Hosseini Seyed Younes, Sabahi Farzaneh, Moazzeni Seyed Mohammad, Modarressi Mohammad Hossein, Saberi Firoozi Mehdi, Ravanshad Mehrdad
Department of Virology, Tarbiat Modares University, Tehran, IR Iran ; Gastroentero -Hepatology Research Center, Shiraz University of Medical Sciences, Shiraz, IR Iran.
Hepat Mon. 2012 Aug;12(8):e6130. doi: 10.5812/hepatmon.6130. Epub 2012 Aug 14.
In spite of dozens of clinical trials to establish effective therapeutic and/or preventive vaccine to resolve HCV infection, no real vaccine has been proved to date. Genetic vaccines based on replication-defective adenoviruses have proved to elicit strong and long lasting T-cell responses against a number of viral antigens and are even currently being used for vaccine trials in humans. According to the controversy in the immune modulatory effects of both core and NS3 full length genes, it seemed more practical to employ some parts of these HCV proteins for vaccine design.
To generate recombinant Adenoviral vectors containing new overlapping-truncated region of NS3 gene or both the N- and C-terminal deleted parts of core gene, as well as a fusion fragment derived from both of them.

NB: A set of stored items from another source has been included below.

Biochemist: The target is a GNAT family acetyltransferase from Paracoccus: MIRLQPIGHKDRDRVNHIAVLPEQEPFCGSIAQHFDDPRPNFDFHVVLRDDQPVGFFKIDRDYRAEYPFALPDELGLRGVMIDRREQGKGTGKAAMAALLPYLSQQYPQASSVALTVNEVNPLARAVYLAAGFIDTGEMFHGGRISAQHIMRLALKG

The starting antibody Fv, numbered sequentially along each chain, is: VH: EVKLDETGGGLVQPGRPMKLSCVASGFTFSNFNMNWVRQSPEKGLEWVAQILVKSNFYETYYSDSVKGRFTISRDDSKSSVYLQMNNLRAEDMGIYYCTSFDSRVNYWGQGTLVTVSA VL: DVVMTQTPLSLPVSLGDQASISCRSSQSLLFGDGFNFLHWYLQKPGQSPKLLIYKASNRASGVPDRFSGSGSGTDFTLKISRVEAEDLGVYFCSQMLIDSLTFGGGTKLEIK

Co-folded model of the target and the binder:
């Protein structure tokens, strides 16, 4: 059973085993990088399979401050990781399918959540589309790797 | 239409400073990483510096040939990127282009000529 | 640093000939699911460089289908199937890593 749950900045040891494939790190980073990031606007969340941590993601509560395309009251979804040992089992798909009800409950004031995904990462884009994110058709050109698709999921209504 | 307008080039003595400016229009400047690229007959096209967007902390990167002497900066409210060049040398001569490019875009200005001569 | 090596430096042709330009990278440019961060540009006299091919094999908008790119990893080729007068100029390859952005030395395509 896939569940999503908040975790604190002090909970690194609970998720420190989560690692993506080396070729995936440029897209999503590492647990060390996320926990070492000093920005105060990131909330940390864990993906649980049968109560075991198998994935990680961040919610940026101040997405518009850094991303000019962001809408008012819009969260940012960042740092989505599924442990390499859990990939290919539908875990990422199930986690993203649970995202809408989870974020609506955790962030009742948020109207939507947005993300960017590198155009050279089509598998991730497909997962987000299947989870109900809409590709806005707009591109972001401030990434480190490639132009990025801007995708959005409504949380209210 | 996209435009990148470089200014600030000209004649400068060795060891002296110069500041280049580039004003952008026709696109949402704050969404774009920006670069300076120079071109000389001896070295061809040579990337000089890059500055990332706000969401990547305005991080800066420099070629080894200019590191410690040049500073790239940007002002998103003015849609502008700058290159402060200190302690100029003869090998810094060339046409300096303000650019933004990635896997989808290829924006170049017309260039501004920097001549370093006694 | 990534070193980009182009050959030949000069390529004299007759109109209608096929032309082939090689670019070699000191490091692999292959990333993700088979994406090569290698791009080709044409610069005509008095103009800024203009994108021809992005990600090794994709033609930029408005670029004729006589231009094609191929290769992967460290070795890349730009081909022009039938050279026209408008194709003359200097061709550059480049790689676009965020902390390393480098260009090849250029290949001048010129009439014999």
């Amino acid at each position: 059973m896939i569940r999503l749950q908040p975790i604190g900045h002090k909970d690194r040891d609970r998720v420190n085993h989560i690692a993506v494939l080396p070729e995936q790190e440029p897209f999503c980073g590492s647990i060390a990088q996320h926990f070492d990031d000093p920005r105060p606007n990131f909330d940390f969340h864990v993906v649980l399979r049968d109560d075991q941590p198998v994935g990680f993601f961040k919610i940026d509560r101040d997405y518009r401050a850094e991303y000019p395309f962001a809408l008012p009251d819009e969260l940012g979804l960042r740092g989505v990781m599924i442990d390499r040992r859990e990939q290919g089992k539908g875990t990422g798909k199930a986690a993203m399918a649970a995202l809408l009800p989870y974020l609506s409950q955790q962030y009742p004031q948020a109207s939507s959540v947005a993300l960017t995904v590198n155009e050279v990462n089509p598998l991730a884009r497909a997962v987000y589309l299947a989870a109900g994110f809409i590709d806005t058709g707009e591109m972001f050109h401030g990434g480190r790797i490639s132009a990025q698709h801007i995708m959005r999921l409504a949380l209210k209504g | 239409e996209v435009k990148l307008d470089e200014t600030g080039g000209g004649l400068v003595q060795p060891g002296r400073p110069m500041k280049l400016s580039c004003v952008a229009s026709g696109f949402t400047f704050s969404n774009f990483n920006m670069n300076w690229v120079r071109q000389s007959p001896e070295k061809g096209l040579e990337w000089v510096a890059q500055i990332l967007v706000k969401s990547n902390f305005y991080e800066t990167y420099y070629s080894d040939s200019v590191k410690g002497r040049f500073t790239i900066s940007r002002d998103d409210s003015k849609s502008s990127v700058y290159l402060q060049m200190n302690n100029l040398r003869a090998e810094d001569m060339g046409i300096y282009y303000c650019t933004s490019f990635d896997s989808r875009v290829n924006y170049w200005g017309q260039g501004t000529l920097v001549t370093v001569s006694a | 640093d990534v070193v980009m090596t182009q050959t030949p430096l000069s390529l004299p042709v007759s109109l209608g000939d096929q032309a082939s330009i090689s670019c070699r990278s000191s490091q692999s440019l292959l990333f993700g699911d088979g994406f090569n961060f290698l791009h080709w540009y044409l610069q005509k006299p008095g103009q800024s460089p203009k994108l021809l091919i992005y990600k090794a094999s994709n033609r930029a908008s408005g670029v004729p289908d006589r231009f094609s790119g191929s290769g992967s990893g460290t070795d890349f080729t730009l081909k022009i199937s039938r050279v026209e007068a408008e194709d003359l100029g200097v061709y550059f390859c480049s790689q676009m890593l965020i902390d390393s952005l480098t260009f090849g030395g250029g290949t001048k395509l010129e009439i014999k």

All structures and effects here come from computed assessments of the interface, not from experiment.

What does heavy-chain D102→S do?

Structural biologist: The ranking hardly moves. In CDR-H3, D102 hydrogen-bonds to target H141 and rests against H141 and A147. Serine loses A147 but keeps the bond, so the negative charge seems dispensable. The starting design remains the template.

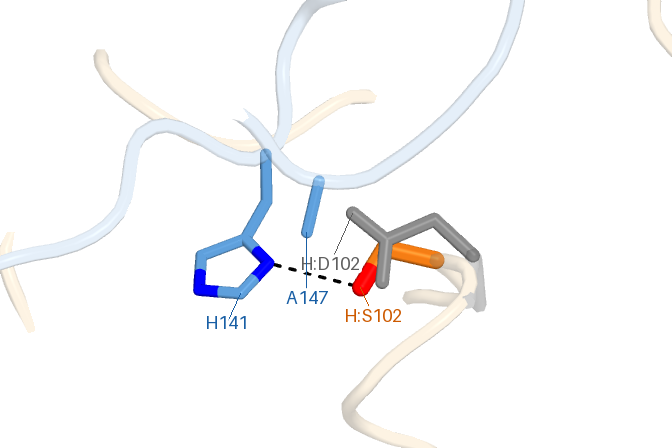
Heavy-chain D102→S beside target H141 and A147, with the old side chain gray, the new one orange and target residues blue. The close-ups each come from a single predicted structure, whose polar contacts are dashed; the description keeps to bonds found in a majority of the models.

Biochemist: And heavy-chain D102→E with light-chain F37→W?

The corresponding transfer vectors expressing truncated fragments of core, NS3 or a fusion fragment of both genes were prepared. The integrity and sequence of the transfer vectors were confirmed, and followed by experiments involving homologous recombination between them and the adenovirus backbone plasmid in the bacterial host. Recombinant Ad-pNS3, Ad-pCore and Ad-pNS3pCore viruses were prepared by transfection of these new recombined constructs into 293 packaging cell lines. The virus titer was then calculated by an immunohistochemistry based method. The RT-PCR, Real-Time PCR and western blotting were used to evaluate gene expression by all recombinant constructs. The production of complete virion particles was evaluated by detailed electron microscopy in addition to the appearance of typical cytopathic effects (CPE) and GFP expression patterns in 293 cells. The RT-PCR and GFP detection were employed to monitor the integrity as well as infectivity potency of the viral particles in Hep-G2 cells.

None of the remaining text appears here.